Exercise details: Using only the entries below, copy exactly the lines that begin at the one with "Designer: It is computed" and end at the one with "Designer: That pair", both included. Drop the pictures.

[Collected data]
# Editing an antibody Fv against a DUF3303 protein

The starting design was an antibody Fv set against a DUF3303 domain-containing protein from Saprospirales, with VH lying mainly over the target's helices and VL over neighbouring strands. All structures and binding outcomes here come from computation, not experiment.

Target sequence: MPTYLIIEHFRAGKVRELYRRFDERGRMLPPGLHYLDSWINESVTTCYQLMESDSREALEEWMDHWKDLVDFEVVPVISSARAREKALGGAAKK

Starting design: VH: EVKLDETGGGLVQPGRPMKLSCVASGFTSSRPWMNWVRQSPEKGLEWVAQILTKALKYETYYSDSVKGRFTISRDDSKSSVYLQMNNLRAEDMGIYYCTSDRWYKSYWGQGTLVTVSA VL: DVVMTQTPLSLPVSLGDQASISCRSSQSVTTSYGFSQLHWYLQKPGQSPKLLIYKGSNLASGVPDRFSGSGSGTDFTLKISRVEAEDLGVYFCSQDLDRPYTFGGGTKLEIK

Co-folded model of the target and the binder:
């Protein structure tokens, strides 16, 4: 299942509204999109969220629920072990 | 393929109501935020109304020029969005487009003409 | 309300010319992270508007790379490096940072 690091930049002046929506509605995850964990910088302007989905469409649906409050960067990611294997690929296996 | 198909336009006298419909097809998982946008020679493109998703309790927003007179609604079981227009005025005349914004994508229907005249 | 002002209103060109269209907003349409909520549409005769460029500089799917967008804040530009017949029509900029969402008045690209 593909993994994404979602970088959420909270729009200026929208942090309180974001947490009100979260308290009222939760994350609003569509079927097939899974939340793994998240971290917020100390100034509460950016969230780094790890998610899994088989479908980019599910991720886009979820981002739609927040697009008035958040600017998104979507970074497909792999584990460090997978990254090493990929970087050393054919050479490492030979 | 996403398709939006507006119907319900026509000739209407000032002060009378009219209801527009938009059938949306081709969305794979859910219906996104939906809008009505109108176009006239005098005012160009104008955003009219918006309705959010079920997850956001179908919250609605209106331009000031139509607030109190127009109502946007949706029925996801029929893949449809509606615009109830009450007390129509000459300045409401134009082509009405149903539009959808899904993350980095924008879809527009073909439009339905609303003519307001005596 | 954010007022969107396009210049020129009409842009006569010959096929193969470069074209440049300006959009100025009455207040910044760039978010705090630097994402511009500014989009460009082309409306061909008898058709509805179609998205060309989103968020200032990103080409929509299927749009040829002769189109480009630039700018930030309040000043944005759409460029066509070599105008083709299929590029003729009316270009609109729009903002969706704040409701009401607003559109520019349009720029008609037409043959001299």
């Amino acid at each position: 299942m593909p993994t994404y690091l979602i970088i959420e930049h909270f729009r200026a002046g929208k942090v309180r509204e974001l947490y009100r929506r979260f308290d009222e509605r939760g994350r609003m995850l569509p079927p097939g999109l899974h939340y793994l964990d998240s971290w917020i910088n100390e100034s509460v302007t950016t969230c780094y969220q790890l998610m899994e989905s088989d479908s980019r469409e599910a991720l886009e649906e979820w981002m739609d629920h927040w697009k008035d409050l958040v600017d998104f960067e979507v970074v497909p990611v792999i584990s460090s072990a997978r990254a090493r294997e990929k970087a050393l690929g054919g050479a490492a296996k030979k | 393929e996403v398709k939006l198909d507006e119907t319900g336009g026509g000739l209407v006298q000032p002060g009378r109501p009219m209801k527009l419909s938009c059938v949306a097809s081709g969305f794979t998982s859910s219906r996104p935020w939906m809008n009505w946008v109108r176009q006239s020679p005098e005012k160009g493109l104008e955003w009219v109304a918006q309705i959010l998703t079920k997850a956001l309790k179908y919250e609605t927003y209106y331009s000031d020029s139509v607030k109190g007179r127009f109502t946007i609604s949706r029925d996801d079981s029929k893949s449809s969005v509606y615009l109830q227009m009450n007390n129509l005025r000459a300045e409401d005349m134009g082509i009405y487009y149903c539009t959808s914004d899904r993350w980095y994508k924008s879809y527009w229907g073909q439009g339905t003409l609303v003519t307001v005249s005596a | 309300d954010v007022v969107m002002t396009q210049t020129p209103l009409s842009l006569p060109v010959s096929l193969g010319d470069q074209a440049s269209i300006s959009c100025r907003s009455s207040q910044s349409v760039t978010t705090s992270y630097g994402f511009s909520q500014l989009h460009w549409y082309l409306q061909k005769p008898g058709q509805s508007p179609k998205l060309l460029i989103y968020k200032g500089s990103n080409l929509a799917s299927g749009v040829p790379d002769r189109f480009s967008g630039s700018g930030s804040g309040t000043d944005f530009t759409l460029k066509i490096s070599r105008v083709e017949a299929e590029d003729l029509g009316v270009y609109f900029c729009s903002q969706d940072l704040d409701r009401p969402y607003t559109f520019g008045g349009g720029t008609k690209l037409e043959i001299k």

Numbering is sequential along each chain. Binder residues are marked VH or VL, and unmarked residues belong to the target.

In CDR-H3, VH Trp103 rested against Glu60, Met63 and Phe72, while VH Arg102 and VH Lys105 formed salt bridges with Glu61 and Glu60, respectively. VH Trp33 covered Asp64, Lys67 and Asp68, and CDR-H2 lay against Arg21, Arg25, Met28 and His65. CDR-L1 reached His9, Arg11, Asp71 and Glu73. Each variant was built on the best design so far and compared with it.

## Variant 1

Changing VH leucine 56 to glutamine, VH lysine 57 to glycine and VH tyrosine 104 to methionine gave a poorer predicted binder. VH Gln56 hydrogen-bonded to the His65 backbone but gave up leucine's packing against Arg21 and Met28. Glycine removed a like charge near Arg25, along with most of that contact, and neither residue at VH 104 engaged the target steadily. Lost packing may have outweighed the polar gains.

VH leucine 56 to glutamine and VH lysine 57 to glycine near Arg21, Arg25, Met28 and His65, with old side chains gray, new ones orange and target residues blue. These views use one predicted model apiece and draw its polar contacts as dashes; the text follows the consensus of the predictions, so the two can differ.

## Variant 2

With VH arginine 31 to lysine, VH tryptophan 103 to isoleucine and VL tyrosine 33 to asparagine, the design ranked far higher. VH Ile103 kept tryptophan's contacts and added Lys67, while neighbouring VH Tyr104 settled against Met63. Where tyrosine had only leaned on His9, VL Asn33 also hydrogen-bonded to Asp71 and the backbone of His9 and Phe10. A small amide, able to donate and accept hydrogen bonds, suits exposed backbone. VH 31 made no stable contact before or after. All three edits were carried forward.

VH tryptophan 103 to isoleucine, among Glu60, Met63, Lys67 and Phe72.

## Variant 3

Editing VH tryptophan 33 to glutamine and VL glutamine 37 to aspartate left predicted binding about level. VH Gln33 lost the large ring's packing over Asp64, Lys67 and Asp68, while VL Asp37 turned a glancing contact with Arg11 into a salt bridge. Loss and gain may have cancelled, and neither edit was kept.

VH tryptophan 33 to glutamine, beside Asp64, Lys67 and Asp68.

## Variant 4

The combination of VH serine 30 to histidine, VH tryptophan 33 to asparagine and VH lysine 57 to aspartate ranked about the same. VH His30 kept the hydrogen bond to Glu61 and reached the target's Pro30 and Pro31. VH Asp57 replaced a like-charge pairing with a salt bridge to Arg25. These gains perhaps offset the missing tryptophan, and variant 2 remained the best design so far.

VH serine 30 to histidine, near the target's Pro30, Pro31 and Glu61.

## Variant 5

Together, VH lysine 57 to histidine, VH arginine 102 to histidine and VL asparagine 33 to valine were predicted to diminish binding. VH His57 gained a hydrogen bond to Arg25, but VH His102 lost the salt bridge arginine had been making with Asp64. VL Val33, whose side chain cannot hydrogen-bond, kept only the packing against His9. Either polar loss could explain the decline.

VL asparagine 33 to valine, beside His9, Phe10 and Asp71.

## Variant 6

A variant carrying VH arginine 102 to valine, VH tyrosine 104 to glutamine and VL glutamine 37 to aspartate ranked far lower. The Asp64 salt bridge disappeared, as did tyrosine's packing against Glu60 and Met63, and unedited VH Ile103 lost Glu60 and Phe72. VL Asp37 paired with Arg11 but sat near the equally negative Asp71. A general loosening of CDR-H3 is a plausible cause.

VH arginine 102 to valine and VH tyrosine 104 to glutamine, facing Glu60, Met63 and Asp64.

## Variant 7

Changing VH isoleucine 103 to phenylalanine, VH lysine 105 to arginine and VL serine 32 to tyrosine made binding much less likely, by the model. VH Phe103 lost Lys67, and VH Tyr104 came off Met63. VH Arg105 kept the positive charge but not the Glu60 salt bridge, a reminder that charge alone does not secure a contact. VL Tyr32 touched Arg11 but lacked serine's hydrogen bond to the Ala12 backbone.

* * *

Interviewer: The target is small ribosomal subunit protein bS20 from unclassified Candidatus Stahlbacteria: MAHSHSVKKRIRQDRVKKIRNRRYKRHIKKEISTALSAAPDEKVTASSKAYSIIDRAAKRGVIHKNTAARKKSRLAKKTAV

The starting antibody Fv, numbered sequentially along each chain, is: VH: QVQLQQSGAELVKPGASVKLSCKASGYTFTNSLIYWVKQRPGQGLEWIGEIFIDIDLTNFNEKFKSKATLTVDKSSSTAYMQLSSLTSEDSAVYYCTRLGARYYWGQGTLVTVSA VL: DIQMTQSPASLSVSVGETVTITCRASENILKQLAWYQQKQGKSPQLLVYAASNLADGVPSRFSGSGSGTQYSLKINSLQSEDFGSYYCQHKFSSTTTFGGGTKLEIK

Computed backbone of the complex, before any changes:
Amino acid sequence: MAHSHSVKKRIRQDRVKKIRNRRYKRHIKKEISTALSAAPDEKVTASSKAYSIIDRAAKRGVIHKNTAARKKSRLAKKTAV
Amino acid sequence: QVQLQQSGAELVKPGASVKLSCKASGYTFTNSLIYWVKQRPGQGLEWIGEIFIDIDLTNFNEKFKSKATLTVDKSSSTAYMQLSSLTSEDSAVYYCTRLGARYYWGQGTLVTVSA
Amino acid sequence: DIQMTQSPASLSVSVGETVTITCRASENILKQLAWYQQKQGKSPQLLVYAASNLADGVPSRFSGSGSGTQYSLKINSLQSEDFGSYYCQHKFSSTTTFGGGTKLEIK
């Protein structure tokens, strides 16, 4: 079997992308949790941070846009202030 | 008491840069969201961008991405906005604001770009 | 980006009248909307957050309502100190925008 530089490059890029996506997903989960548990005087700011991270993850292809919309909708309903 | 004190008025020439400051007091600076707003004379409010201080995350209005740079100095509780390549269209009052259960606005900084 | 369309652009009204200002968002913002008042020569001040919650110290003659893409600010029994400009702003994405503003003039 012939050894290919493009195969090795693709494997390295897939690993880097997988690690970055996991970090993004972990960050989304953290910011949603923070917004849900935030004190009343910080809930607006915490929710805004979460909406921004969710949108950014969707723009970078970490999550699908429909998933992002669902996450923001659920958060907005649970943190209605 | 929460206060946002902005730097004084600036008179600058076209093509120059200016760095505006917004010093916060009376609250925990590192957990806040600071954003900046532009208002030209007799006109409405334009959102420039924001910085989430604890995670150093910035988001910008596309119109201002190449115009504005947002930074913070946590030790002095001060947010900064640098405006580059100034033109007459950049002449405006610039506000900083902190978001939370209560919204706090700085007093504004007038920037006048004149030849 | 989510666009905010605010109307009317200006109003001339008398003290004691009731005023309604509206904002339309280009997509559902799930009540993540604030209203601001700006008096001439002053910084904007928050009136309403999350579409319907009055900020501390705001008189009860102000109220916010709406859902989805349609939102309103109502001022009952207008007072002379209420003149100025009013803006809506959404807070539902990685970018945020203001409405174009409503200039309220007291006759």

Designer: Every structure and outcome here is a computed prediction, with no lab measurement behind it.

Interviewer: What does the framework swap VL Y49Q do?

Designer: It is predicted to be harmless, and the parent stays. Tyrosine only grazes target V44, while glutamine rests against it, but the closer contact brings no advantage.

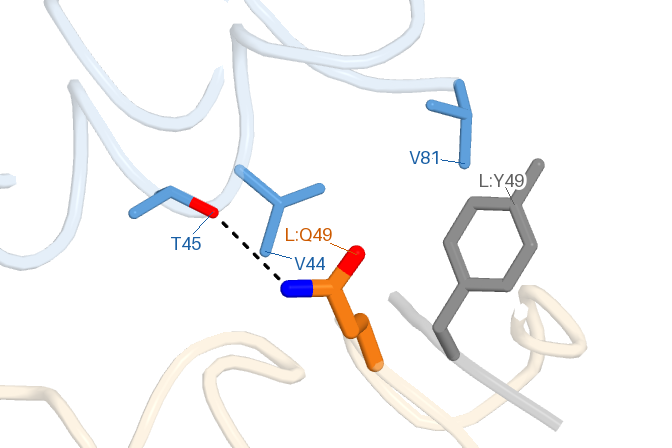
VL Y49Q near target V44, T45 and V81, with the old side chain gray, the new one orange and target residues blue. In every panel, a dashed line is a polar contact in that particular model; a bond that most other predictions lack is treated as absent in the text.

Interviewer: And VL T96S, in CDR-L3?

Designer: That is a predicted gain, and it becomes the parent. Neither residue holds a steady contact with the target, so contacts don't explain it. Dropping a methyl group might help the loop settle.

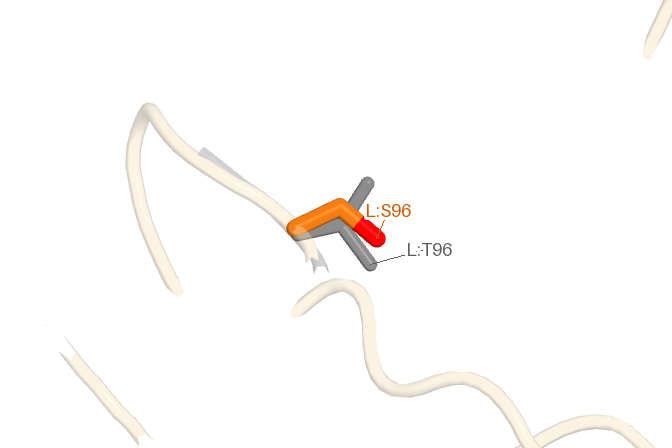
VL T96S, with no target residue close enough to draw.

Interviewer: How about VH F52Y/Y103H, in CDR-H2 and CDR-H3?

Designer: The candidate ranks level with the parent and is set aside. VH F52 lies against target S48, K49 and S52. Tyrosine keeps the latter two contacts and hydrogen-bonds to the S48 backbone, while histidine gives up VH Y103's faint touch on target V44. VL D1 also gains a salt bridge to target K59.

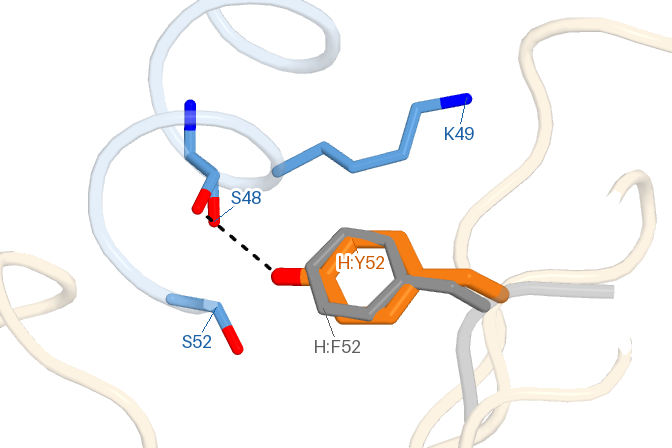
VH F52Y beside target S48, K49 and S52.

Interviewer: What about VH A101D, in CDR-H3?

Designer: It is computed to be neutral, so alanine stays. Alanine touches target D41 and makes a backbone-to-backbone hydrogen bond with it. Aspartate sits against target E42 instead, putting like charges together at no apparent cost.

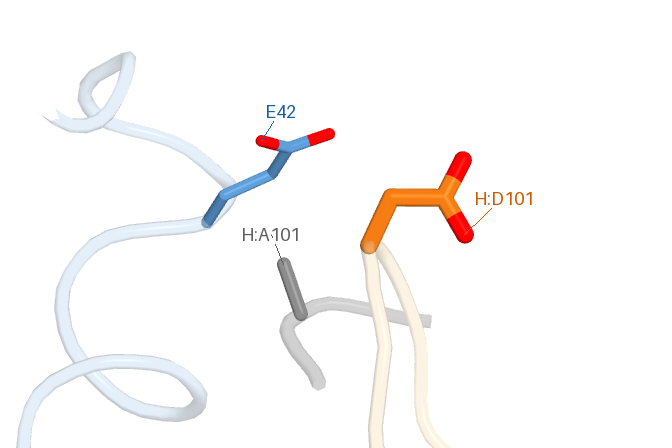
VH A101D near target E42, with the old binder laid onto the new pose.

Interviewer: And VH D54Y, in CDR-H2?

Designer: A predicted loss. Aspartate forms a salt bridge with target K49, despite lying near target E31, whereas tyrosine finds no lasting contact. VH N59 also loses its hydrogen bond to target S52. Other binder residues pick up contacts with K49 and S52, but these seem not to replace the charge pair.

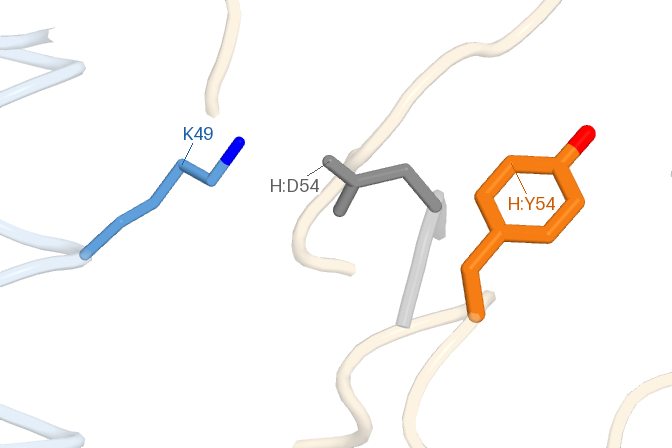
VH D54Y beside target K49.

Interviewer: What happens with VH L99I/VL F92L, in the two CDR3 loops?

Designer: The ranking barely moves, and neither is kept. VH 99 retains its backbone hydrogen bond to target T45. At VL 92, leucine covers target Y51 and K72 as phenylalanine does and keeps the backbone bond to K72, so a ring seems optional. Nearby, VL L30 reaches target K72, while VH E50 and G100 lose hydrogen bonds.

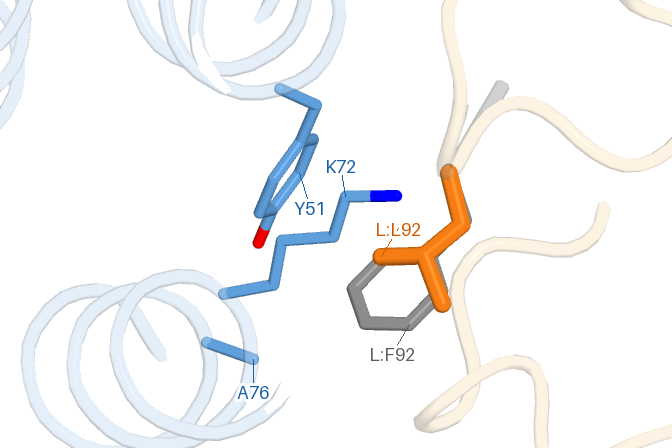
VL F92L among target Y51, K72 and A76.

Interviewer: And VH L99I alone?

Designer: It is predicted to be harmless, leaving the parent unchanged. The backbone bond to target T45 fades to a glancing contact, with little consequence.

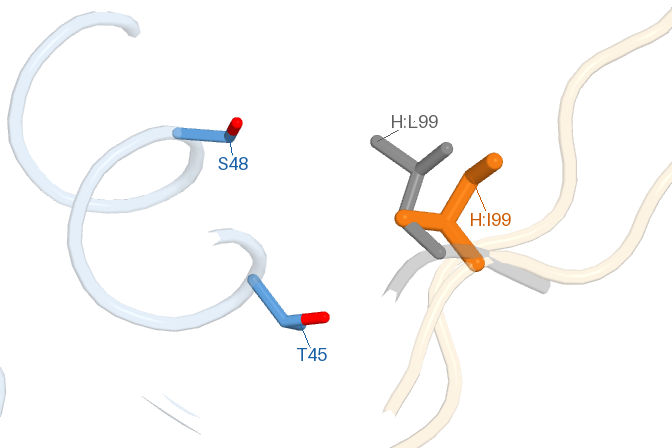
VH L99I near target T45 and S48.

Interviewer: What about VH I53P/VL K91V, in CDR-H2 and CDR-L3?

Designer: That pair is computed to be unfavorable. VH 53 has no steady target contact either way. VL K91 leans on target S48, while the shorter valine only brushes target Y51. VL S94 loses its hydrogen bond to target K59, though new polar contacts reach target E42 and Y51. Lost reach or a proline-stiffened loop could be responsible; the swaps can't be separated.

Response to the exercise:
Designer: It is computed to be neutral, so alanine stays. Alanine touches target D41 and makes a backbone-to-backbone hydrogen bond with it. Aspartate sits against target E42 instead, putting like charges together at no apparent cost.

VH A101D near target E42, with the old binder laid onto the new pose.

Interviewer: And VH D54Y, in CDR-H2?

Designer: A predicted loss. Aspartate forms a salt bridge with target K49, despite lying near target E31, whereas tyrosine finds no lasting contact. VH N59 also loses its hydrogen bond to target S52. Other binder residues pick up contacts with K49 and S52, but these seem not to replace the charge pair.

VH D54Y beside target K49.

Interviewer: What happens with VH L99I/VL F92L, in the two CDR3 loops?

Designer: The ranking barely moves, and neither is kept. VH 99 retains its backbone hydrogen bond to target T45. At VL 92, leucine covers target Y51 and K72 as phenylalanine does and keeps the backbone bond to K72, so a ring seems optional. Nearby, VL L30 reaches target K72, while VH E50 and G100 lose hydrogen bonds.

VL F92L among target Y51, K72 and A76.

Interviewer: And VH L99I alone?

Designer: It is predicted to be harmless, leaving the parent unchanged. The backbone bond to target T45 fades to a glancing contact, with little consequence.

VH L99I near target T45 and S48.

Interviewer: What about VH I53P/VL K91V, in CDR-H2 and CDR-L3?

Designer: That pair is computed to be unfavorable. VH 53 has no steady target contact either way. VL K91 leans on target S48, while the shorter valine only brushes target Y51. VL S94 loses its hydrogen bond to target K59, though new polar contacts reach target E42 and Y51. Lost reach or a proline-stiffened loop could be responsible; the swaps can't be separated.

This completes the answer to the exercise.